Zeszliśmy do arsenału, gdzie krasnoludy dobierały zbroje. Minęliśmy stojącego przy wejściu Thorina. Zmierzył nas zimnym spojrzeniem nie mówiąc ani słowa. 

Zaczęłam szukać odpowiedniego uzbrojenia. Wszystko, co znalazłam było jednak bardzo luźne i niewygodne. Dodatkowo ciężkie kolczatki zmniejszały mi swobodę ruchów. Przebierałam dalej, dzięki czemu dostrzegłam srebrny miecz. Wyciągnęłam go spod sterty zakurzonych włóczni. Ostrze wyszło spod rąk elfów pochodzących z Rivendell. Zawiesiłam je u boku i szukałam dalej. 

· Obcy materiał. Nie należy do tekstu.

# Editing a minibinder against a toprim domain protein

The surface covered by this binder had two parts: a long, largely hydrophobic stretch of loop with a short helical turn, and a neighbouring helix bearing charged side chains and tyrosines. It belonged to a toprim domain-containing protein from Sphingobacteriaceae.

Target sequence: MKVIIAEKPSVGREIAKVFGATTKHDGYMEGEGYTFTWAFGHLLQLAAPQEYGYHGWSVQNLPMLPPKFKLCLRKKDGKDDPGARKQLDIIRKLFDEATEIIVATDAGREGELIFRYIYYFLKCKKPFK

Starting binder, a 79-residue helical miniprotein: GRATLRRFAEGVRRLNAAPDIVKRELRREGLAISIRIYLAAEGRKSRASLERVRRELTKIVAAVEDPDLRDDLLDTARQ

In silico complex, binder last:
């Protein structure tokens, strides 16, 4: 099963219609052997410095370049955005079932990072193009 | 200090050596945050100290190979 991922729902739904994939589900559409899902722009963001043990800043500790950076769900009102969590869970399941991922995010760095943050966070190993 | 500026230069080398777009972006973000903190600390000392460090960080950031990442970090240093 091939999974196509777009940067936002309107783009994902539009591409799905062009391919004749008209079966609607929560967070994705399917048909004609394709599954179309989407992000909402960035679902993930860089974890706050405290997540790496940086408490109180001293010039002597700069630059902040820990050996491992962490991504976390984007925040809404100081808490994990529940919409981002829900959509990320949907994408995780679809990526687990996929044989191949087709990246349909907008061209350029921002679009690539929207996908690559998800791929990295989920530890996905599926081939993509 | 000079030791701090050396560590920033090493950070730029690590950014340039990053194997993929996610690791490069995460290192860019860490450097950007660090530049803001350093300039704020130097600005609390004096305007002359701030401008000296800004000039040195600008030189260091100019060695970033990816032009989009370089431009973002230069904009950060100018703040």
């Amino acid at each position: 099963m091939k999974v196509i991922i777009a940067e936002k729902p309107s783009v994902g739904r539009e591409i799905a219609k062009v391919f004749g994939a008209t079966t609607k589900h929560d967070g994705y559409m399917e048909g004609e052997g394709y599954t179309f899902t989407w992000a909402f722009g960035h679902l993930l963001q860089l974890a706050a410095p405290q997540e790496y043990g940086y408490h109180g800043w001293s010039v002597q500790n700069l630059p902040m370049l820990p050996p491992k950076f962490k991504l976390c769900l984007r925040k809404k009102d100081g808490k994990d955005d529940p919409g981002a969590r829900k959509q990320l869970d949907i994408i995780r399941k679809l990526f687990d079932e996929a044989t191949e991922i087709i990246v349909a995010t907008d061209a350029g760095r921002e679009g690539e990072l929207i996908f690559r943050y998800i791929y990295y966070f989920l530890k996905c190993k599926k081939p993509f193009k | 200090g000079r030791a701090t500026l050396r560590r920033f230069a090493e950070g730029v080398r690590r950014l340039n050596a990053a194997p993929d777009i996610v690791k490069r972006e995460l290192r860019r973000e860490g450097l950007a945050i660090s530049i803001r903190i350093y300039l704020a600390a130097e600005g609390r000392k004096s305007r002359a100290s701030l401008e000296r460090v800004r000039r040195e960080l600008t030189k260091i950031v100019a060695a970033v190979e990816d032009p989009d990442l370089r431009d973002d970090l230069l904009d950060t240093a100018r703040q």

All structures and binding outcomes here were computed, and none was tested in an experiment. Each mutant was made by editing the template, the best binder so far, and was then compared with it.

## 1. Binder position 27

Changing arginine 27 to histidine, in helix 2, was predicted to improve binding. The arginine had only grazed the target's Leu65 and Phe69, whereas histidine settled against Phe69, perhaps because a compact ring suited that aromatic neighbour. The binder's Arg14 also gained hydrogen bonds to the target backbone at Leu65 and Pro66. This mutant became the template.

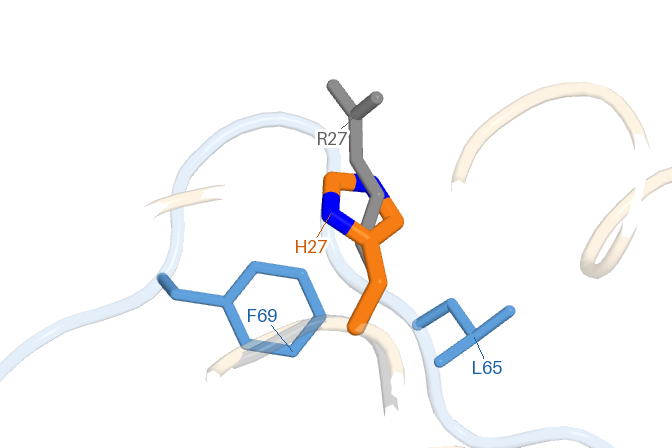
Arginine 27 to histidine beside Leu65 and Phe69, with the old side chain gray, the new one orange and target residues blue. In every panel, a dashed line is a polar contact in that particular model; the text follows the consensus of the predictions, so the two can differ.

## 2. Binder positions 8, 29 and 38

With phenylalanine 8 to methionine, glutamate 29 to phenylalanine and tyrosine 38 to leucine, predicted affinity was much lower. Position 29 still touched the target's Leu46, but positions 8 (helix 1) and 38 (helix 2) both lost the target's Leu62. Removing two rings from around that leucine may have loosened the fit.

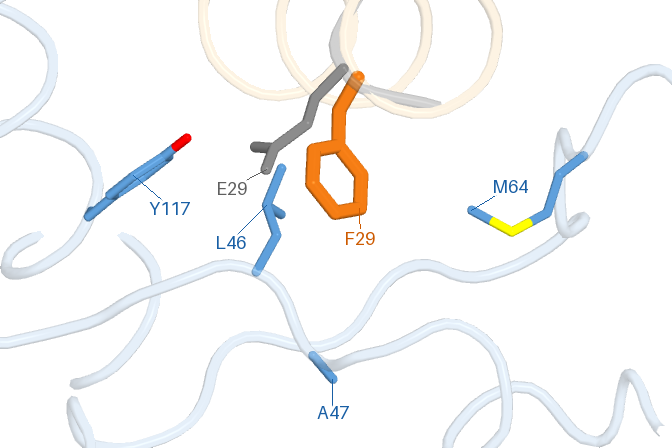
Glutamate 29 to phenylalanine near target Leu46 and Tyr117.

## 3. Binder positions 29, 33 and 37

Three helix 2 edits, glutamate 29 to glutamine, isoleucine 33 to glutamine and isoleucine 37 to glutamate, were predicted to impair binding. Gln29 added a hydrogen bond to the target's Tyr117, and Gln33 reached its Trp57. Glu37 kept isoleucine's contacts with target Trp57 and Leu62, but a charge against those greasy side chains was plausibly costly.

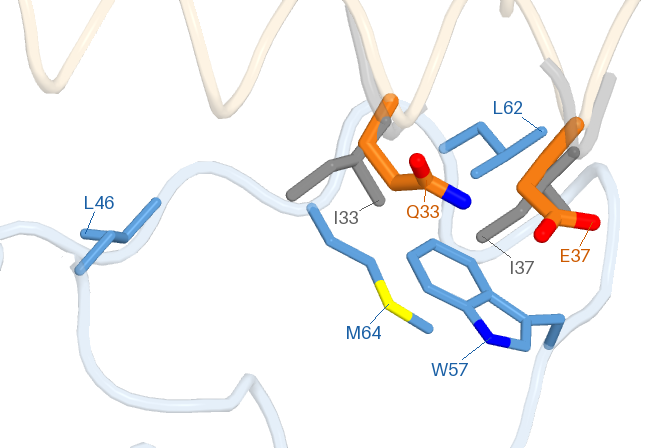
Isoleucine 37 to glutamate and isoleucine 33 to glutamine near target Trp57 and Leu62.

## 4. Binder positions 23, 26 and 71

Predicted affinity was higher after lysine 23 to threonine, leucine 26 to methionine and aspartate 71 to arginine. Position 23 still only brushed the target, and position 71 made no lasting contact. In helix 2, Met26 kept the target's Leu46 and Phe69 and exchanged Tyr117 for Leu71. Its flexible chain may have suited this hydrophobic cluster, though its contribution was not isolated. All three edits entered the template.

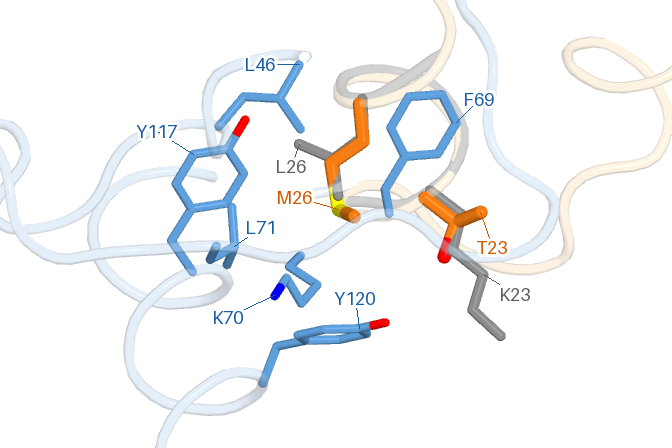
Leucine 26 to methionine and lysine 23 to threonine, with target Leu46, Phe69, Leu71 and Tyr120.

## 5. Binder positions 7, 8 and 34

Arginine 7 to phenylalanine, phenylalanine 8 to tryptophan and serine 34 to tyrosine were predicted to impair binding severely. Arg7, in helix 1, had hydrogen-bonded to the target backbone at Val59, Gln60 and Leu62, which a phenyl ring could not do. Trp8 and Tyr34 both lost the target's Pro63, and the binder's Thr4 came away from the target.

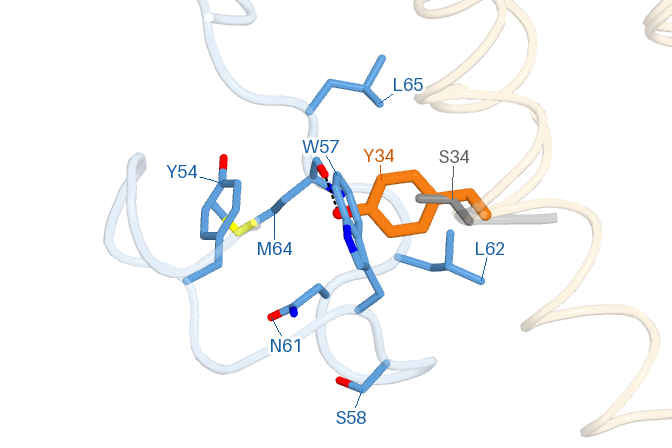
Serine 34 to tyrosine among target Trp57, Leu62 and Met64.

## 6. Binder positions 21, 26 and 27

W końcu znalazłam kolczatkę odpowiednią do mojej sylwetki. Założyłam ją pod płaszcz. Nie ograniczała moich ruchów, oraz była dość lekka. Wzięłam jeszcze łuki strzały i wyszłam ze zbrojowni. 

Wychodząc na zewnątrz poczułam powiew świeżego powietrza. Gwiazdy dawno rozświetliły niebo. Położyłam się na kocu, który ostatnim razem tu przyniosłam i wpatrywałam się w ich blask. Było to jedyne miejsce, gdzie mogłam usnąć.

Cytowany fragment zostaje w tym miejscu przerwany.